Letter to the Editor

Hourly radio variability of PDS 70c from time-differential photometry

¹ Departamento de Astronomía, Universidad de Chile, Santiago, Chile
² Data Observatory Foundation, Eliodoro Yáñez 2990 Providencia, Santiago, Chile
³ University of Santiago of Chile (USACH), Faculty of Engineering, Computer Engineering Department, Santiago, Chile
⁴ School of Physics and Astronomy, Sun Yat-sen University, Guangdong 519082, People’s Republic of China
⁵ Fakultät für Physik, Universität Duisburg-Essen, Lotharstraße 1, 47057 Duisburg, Germany
⁶ Max-Planck-Institut für Astronomie, Königstuhl 17, 69117 Heidelberg, Germany
⁷ Charles University, Faculty of Math and Physics, Astronomical Institute, V Holešovičkách 747/2, 180 00 Prague 8, Czech Republic
⁸ Department of Physics, National Sun Yat-Sen University, No. 70, Lien-Hai Road, Kaohsiung City, 80424, Taiwan
⁹ University Observatory, Faculty of Physics, Ludwig-Maximilians-Universität München, Scheinerstr. 1, 81679 Munich, Germany

^★ Corresponding author: This email address is being protected from spambots. You need JavaScript enabled to view it.

Received: 21 February 2026
Accepted: 18 April 2026

Abstract

Context. The radio emission mechanisms from accreting protoplanets and their variability link observations and physical properties.

Aims. We revisit the variability of the ∼343 GHz (ALMA Band 7) flux density from PDS 70c (F_B7).

Methods. The subtraction of the extended time-averaged signal may enable the measurement of the flux density from variable and embedded point sources. Visibility alignment and self-calibration yield close to thermal residuals in each execution block (EB) of ALMA observations, thus allowing the time-differential photometry of point-sources in the visibility domain. The variability of PDS 70c was checked against synthetic control point sources.

Results. In images of the 2017 ALMA dataset, with three ∼1 h EBs, PDS 70c was detected only on 6 December 2017, where F_B7 rose by 228%±69% (3.3σ). Time-differential photometry confirms a rise by 170%±46% (3.7σ).

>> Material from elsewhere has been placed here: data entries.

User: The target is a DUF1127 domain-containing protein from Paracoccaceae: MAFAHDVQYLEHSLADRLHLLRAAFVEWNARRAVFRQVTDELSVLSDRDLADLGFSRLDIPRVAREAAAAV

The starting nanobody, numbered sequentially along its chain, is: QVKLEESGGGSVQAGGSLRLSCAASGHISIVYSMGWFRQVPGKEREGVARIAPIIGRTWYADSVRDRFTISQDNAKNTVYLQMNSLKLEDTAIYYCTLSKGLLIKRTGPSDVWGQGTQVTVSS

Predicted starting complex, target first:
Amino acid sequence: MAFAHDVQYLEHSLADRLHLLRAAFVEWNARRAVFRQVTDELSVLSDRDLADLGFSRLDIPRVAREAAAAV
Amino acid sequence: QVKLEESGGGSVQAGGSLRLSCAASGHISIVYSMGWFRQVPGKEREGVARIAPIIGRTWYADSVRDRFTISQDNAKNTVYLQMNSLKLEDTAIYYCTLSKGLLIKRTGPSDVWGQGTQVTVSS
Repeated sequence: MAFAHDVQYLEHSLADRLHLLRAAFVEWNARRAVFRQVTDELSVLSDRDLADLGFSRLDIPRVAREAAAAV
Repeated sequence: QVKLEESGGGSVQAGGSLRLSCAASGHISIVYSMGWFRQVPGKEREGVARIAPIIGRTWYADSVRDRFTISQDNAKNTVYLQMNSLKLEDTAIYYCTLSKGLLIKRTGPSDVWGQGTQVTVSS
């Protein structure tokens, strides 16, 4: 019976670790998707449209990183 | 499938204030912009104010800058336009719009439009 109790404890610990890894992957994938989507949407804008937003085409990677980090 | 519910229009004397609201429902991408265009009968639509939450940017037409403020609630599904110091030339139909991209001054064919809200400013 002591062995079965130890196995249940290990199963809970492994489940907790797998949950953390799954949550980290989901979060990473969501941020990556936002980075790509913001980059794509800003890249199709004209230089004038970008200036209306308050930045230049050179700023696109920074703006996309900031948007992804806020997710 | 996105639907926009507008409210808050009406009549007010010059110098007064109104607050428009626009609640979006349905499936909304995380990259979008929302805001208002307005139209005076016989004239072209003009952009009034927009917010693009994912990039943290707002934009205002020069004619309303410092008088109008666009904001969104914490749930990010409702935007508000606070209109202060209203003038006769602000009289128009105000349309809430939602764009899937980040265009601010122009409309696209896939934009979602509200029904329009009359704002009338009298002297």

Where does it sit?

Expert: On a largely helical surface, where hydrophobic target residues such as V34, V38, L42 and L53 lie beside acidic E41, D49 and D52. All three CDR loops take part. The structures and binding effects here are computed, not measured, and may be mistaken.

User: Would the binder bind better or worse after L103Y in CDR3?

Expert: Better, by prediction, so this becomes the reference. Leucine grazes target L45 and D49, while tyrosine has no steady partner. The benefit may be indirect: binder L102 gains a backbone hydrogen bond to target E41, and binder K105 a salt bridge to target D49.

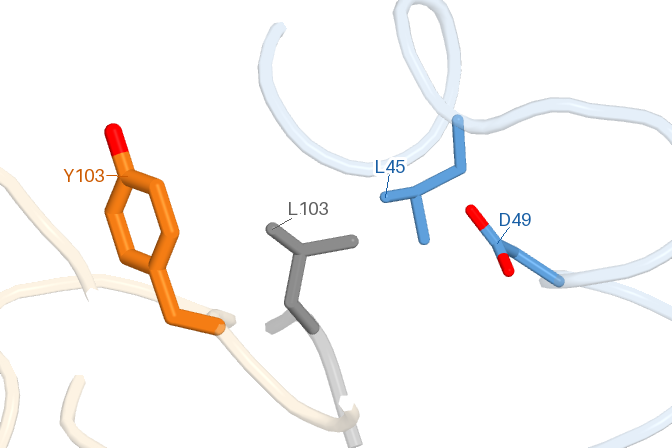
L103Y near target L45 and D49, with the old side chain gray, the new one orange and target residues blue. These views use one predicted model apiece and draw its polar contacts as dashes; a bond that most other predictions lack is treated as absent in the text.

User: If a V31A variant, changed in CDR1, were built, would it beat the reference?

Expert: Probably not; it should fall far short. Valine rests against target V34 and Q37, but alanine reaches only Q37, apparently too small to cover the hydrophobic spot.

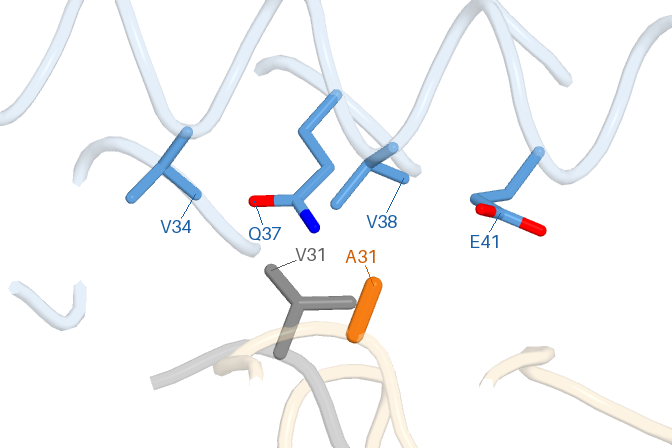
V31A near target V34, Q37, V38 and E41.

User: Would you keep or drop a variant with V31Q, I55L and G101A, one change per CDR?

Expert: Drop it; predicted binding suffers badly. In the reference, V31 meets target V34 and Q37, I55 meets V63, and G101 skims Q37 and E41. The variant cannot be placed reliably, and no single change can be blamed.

An application to ∼2 h EBs from the 2023 dataset resulted in constant flux densities, within a scatter of ∼15%. However, F_B7(t) shows some scatter when splitting the deep 2023 EBs into 20 min intervals, with a χ² test significant at 2.6σ, and an intrinsic dispersion of 49%±21%.

Conclusions. The radio variability of PDS 70c, observed over hours but averaged out on longer timescales, is indeed expected if the signal is due to H I free-free from an accretion shock on a circumplanetary disk surface. A planet-to-environment mass ratio < 10⁻⁴ is required to avoid smoothing by radiative diffusion if the signal is due to thermal emission from the environment.